> _Assignment_: Search the data for "although". Each line containing it is to be copied.

*** Supplied material ***

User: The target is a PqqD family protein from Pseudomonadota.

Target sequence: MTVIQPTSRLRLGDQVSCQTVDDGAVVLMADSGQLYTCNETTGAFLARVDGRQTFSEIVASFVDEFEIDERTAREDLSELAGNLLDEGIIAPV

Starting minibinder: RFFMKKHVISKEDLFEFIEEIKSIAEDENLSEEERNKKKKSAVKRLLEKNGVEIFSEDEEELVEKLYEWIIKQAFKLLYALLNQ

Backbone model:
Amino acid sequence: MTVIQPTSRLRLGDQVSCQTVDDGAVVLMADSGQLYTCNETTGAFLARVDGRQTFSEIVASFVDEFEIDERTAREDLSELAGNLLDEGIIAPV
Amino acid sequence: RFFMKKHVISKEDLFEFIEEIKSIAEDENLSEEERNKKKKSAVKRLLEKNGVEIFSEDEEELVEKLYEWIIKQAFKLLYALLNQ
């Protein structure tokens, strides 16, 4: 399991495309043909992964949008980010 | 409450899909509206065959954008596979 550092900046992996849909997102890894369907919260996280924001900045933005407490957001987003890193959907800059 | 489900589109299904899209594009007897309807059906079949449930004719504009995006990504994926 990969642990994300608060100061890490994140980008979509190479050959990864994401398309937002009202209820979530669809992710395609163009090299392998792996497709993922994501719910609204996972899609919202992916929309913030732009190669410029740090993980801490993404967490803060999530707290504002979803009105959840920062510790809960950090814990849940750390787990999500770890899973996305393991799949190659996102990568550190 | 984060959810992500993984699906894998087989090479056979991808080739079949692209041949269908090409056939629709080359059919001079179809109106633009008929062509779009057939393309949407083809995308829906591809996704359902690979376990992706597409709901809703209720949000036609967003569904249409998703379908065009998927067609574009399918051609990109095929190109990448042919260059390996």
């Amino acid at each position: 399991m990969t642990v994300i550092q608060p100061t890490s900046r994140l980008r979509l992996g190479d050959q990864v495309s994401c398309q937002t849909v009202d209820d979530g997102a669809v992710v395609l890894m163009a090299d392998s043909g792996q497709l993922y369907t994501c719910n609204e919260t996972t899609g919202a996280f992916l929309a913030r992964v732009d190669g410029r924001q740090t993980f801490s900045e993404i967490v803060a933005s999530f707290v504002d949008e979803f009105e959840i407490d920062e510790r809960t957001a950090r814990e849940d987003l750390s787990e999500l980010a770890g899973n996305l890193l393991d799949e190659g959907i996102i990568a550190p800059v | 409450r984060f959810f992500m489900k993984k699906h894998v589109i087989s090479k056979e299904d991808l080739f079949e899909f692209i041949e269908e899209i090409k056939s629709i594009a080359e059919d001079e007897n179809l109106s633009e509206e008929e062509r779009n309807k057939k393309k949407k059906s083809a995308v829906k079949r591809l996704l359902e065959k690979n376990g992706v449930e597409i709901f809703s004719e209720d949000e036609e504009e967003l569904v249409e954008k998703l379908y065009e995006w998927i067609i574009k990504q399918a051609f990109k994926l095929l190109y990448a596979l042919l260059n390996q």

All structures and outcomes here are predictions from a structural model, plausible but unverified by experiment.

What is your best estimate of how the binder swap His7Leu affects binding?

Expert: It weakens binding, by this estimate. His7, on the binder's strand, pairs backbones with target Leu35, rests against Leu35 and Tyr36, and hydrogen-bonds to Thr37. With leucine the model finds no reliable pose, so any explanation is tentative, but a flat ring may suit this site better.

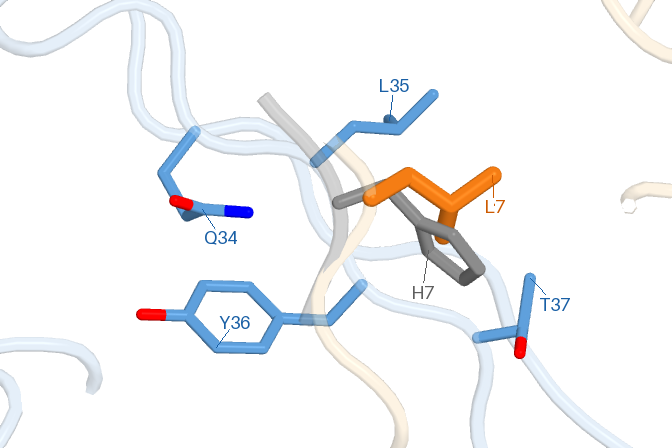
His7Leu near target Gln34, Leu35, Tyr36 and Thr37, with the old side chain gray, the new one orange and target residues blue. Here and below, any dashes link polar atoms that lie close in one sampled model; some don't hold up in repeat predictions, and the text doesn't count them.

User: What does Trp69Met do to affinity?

***
*** Supplied material ***

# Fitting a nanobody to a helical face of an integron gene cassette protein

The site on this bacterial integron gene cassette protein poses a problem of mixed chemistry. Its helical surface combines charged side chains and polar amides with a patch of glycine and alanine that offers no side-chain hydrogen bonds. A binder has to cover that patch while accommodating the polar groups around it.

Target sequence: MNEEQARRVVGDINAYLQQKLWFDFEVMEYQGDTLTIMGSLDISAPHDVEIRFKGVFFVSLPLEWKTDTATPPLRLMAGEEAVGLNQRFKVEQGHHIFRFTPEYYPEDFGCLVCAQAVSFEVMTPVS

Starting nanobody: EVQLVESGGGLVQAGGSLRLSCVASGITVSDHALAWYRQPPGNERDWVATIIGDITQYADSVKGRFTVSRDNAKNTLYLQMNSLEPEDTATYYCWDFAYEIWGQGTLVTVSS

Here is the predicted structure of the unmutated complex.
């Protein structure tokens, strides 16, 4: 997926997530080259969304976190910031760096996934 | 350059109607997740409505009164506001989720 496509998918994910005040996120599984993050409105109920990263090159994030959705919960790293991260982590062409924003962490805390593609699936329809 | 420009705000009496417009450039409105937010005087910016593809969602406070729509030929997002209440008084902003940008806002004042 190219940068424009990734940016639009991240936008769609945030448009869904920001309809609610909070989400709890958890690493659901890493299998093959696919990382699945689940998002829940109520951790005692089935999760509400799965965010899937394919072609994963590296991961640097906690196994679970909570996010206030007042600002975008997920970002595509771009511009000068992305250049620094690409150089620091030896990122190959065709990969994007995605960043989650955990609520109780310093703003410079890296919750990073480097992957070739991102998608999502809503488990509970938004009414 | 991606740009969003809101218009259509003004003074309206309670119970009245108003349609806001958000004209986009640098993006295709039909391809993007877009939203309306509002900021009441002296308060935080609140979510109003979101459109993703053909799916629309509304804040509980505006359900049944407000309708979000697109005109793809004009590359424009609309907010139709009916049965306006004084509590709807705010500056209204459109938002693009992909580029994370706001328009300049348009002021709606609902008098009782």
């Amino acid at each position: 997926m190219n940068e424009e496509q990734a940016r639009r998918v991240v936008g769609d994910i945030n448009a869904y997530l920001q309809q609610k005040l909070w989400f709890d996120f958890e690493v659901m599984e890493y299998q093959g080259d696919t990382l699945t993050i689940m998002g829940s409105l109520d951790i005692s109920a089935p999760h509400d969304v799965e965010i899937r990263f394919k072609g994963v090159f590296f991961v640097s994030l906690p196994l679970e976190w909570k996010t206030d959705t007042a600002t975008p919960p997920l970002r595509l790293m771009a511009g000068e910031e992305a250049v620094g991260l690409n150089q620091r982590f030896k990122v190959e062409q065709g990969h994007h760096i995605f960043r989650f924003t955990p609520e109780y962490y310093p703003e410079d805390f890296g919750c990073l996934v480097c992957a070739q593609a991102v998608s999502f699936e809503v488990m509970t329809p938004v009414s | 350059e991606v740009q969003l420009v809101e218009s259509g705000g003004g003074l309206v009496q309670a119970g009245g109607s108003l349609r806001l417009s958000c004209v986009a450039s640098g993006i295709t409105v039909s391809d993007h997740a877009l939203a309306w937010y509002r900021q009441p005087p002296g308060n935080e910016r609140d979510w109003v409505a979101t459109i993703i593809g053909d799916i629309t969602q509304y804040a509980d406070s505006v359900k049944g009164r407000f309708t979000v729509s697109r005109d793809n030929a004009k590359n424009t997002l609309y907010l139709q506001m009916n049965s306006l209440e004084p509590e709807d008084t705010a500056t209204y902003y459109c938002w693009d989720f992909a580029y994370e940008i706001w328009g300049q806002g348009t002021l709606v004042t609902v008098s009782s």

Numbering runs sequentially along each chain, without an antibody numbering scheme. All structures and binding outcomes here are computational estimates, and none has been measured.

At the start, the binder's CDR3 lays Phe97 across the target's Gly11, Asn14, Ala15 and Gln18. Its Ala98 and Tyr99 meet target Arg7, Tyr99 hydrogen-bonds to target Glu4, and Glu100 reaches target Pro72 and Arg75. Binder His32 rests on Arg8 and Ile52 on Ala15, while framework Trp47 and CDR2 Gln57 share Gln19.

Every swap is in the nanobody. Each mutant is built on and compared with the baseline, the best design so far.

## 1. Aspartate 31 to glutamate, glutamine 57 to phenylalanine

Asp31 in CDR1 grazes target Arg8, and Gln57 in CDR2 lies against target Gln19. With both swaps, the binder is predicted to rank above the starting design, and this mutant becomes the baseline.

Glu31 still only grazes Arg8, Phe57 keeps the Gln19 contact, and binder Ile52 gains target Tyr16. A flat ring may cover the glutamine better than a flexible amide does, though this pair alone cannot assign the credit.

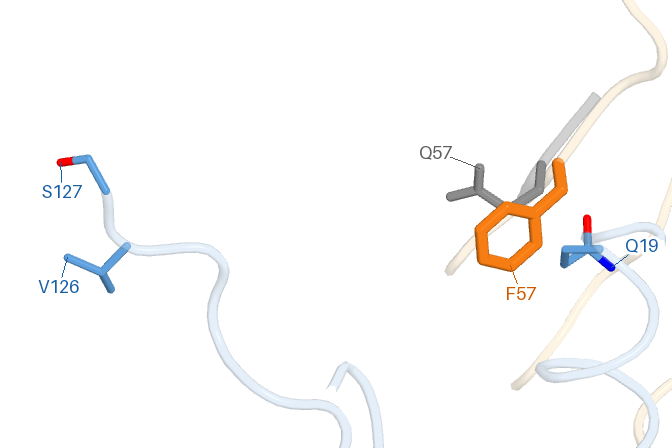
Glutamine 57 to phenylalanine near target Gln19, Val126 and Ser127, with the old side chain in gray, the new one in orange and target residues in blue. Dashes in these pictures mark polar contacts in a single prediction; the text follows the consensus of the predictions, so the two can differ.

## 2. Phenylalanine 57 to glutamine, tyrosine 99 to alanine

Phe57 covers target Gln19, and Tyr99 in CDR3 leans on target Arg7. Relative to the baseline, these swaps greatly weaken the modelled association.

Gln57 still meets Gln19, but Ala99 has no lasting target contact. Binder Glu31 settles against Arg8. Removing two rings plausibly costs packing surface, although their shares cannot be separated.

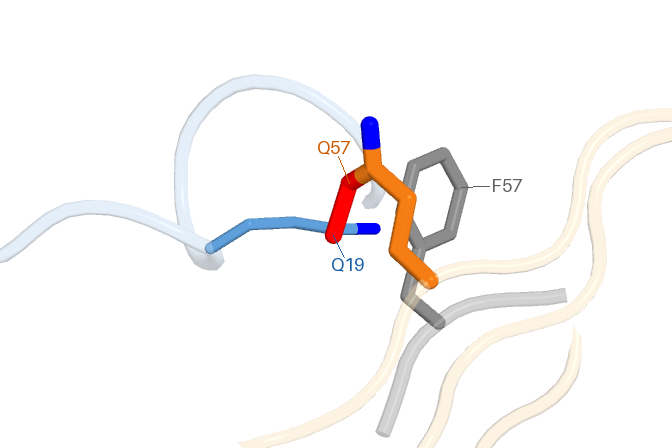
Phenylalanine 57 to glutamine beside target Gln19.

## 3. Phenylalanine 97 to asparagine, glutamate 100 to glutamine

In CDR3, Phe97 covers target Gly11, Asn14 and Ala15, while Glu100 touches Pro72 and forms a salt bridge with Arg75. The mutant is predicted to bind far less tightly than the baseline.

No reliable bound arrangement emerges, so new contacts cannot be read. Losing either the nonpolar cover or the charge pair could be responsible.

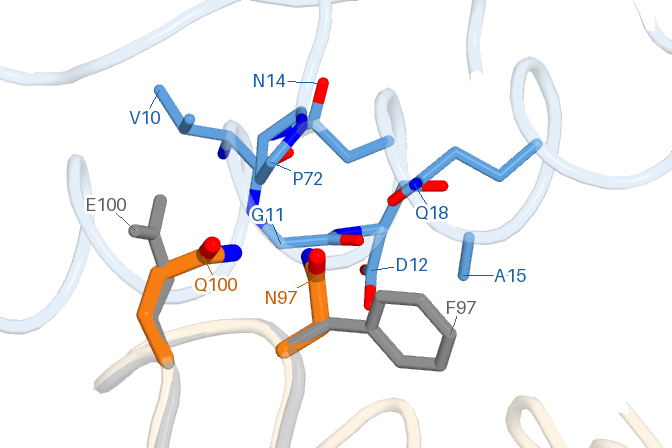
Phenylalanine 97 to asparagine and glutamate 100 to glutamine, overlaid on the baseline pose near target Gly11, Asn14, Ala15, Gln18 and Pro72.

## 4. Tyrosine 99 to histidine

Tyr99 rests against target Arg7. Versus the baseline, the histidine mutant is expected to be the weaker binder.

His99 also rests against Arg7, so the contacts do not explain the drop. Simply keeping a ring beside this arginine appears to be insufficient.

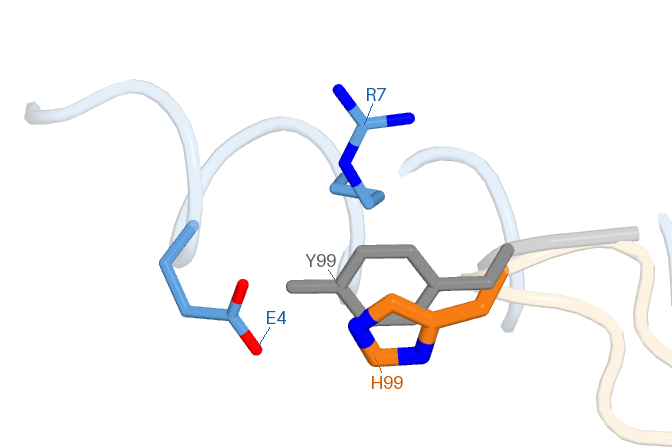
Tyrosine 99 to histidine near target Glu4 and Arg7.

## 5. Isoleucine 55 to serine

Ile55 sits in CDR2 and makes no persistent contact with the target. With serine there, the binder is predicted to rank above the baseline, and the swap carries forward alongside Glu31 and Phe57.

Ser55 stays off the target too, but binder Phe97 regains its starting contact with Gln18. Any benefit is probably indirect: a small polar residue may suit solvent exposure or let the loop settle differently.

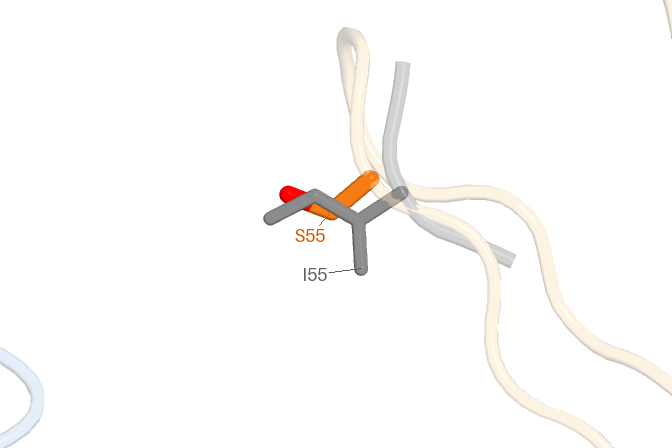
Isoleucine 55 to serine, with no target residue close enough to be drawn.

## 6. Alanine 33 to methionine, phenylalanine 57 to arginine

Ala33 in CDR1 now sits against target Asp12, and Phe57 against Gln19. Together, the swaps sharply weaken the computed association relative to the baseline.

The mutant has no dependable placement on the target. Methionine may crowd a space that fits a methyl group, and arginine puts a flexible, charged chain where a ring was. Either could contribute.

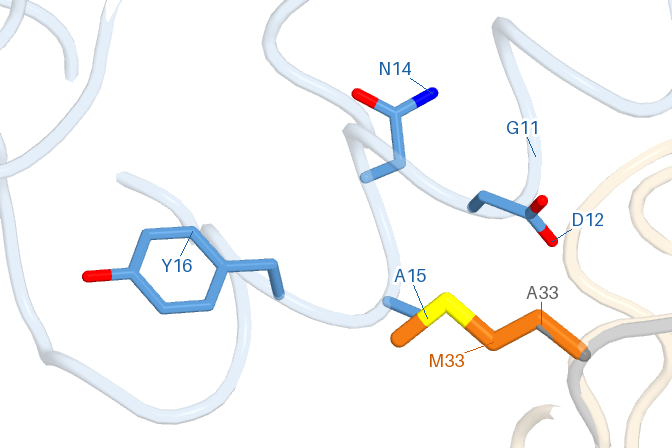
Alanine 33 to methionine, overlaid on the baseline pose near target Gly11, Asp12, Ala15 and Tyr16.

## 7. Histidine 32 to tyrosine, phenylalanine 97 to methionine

***
*** Supplied material ***

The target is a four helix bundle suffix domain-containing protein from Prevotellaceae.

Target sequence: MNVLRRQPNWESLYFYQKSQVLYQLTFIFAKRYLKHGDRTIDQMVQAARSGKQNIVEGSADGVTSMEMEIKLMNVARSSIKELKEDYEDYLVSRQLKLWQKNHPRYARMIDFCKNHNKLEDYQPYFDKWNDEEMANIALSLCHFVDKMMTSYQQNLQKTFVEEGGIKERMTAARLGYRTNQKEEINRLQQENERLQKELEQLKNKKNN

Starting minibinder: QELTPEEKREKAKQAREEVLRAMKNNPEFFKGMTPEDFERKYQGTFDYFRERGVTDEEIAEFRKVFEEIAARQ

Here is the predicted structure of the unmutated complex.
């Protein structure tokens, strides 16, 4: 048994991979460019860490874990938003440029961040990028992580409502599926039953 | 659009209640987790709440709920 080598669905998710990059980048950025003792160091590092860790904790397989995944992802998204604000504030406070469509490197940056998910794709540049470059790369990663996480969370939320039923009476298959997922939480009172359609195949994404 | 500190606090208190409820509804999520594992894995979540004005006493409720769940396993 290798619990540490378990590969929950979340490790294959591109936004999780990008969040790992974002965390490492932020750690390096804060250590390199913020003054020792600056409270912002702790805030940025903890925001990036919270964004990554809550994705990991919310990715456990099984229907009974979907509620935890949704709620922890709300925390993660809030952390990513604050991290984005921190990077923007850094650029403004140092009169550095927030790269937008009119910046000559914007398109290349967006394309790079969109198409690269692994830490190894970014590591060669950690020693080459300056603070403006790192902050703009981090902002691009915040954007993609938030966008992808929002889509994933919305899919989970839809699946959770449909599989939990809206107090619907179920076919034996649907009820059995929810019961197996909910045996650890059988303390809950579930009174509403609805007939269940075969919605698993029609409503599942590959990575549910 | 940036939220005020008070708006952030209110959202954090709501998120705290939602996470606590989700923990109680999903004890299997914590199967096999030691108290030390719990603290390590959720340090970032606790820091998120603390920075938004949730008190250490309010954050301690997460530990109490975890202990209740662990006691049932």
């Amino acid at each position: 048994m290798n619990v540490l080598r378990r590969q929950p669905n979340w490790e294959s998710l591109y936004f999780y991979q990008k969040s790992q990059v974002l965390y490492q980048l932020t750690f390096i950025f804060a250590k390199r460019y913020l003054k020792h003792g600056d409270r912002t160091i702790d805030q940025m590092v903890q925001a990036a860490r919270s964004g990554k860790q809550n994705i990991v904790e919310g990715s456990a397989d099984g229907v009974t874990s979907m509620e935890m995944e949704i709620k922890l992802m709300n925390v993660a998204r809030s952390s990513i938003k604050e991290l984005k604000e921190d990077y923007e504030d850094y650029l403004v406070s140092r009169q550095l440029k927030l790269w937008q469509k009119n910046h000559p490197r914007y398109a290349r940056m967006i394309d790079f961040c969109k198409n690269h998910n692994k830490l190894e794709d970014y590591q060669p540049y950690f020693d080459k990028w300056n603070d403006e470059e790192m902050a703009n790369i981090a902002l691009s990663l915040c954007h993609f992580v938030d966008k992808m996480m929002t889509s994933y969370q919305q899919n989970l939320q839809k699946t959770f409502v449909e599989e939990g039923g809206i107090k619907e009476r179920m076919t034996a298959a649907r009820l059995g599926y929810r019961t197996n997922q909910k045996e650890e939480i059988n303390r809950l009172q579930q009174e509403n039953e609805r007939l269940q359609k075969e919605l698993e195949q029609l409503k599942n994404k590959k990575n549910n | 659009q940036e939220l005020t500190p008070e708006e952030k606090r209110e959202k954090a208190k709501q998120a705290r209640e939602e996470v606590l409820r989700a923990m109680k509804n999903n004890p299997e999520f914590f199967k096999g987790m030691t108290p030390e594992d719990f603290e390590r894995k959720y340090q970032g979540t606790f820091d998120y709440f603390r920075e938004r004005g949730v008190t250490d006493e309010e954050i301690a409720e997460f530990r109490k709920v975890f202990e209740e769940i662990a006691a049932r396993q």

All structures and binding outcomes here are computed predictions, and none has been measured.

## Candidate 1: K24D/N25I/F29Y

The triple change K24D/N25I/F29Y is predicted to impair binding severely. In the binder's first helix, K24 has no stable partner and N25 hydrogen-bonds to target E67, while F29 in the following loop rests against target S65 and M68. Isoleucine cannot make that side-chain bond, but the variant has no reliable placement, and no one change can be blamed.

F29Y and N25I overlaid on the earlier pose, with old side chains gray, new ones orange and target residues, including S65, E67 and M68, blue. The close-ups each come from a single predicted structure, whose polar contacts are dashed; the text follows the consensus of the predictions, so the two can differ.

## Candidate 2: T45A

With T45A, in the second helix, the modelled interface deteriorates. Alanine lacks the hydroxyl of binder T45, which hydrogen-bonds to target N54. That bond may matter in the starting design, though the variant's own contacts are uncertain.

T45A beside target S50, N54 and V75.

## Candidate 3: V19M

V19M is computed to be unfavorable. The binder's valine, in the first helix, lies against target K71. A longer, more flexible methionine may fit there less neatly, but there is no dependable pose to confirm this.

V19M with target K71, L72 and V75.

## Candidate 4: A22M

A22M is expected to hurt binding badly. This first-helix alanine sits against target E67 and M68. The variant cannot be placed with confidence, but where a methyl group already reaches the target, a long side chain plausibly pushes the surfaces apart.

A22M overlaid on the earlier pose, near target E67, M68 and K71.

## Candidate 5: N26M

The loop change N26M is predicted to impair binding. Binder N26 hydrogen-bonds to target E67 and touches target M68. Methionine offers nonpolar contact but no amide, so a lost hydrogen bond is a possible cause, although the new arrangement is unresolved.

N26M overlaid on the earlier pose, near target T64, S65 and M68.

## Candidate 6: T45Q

***

> _Result for this exercise_:
Gln57 still meets Gln19, but Ala99 has no lasting target contact. Binder Glu31 settles against Arg8. Removing two rings plausibly costs packing surface, although their shares cannot be separated.
The loop change N26M is predicted to impair binding. Binder N26 hydrogen-bonds to target E67 and touches target M68. Methionine offers nonpolar contact but no amide, so a lost hydrogen bond is a possible cause, although the new arrangement is unresolved.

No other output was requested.